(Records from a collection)
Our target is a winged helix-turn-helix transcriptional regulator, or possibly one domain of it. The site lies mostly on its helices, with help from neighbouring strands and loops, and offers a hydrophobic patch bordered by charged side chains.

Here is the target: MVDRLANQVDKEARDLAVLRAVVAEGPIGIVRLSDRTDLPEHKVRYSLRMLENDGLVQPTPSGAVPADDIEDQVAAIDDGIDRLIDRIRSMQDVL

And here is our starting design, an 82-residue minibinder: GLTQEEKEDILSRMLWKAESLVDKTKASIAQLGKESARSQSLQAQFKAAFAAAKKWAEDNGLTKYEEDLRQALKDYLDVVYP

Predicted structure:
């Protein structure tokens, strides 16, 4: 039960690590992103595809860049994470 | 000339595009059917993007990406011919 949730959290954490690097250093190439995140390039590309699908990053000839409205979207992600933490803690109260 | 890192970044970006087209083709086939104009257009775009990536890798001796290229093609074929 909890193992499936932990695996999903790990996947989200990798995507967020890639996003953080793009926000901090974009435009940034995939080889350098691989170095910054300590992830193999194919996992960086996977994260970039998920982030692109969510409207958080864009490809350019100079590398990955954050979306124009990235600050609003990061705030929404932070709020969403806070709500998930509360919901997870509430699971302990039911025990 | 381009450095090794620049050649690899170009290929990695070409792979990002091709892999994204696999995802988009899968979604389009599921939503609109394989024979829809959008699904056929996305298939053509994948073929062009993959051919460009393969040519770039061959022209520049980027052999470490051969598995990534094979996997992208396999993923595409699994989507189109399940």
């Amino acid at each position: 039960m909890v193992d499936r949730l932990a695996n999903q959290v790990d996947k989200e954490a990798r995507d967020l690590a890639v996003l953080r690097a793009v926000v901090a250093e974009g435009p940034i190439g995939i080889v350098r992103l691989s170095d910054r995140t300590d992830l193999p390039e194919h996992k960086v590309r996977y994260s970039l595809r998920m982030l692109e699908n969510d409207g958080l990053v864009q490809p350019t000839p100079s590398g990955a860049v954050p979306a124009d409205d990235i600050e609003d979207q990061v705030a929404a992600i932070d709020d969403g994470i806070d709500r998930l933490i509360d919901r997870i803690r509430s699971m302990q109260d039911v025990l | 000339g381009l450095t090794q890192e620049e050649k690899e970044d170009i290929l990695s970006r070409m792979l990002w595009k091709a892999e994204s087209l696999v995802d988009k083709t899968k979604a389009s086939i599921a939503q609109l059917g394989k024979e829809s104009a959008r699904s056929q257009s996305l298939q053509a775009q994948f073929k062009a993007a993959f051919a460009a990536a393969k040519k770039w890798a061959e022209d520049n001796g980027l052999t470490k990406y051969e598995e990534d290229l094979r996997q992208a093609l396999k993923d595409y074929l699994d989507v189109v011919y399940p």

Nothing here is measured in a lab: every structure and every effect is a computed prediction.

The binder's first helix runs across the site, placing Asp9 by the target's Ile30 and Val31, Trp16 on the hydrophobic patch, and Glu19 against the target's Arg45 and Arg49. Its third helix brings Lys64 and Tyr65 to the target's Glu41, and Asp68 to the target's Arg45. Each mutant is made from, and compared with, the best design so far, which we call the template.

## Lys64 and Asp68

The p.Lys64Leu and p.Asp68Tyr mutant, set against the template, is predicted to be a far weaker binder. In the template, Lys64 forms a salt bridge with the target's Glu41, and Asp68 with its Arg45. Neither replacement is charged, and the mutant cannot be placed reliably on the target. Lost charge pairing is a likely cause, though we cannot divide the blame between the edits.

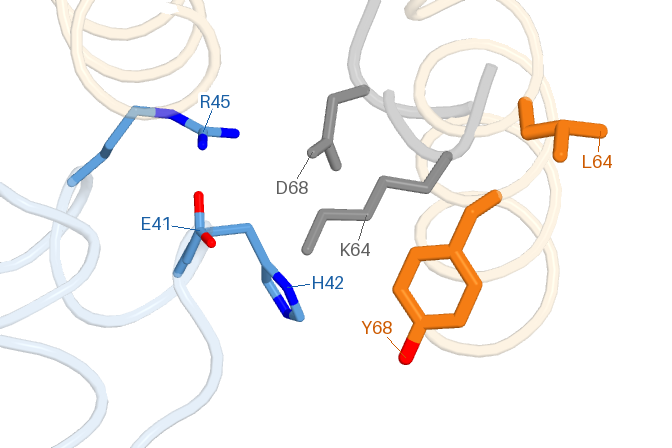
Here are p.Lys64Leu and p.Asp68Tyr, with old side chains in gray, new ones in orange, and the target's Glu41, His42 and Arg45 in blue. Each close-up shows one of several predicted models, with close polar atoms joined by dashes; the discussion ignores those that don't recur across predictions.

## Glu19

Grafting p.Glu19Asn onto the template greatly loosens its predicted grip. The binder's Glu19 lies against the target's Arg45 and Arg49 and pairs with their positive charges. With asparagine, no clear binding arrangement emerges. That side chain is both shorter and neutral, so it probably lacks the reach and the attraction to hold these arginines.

-- Prompt --
Of the lines above, extract only those from the line with "Nothing here is" to the line with "The p.Lys64Leu and", both included, exactly as written.

-- Result below --
Nothing here is measured in a lab: every structure and every effect is a computed prediction.

The binder's first helix runs across the site, placing Asp9 by the target's Ile30 and Val31, Trp16 on the hydrophobic patch, and Glu19 against the target's Arg45 and Arg49. Its third helix brings Lys64 and Tyr65 to the target's Glu41, and Asp68 to the target's Arg45. Each mutant is made from, and compared with, the best design so far, which we call the template.

## Lys64 and Asp68

The p.Lys64Leu and p.Asp68Tyr mutant, set against the template, is predicted to be a far weaker binder. In the template, Lys64 forms a salt bridge with the target's Glu41, and Asp68 with its Arg45. Neither replacement is charged, and the mutant cannot be placed reliably on the target. Lost charge pairing is a likely cause, though we cannot divide the blame between the edits.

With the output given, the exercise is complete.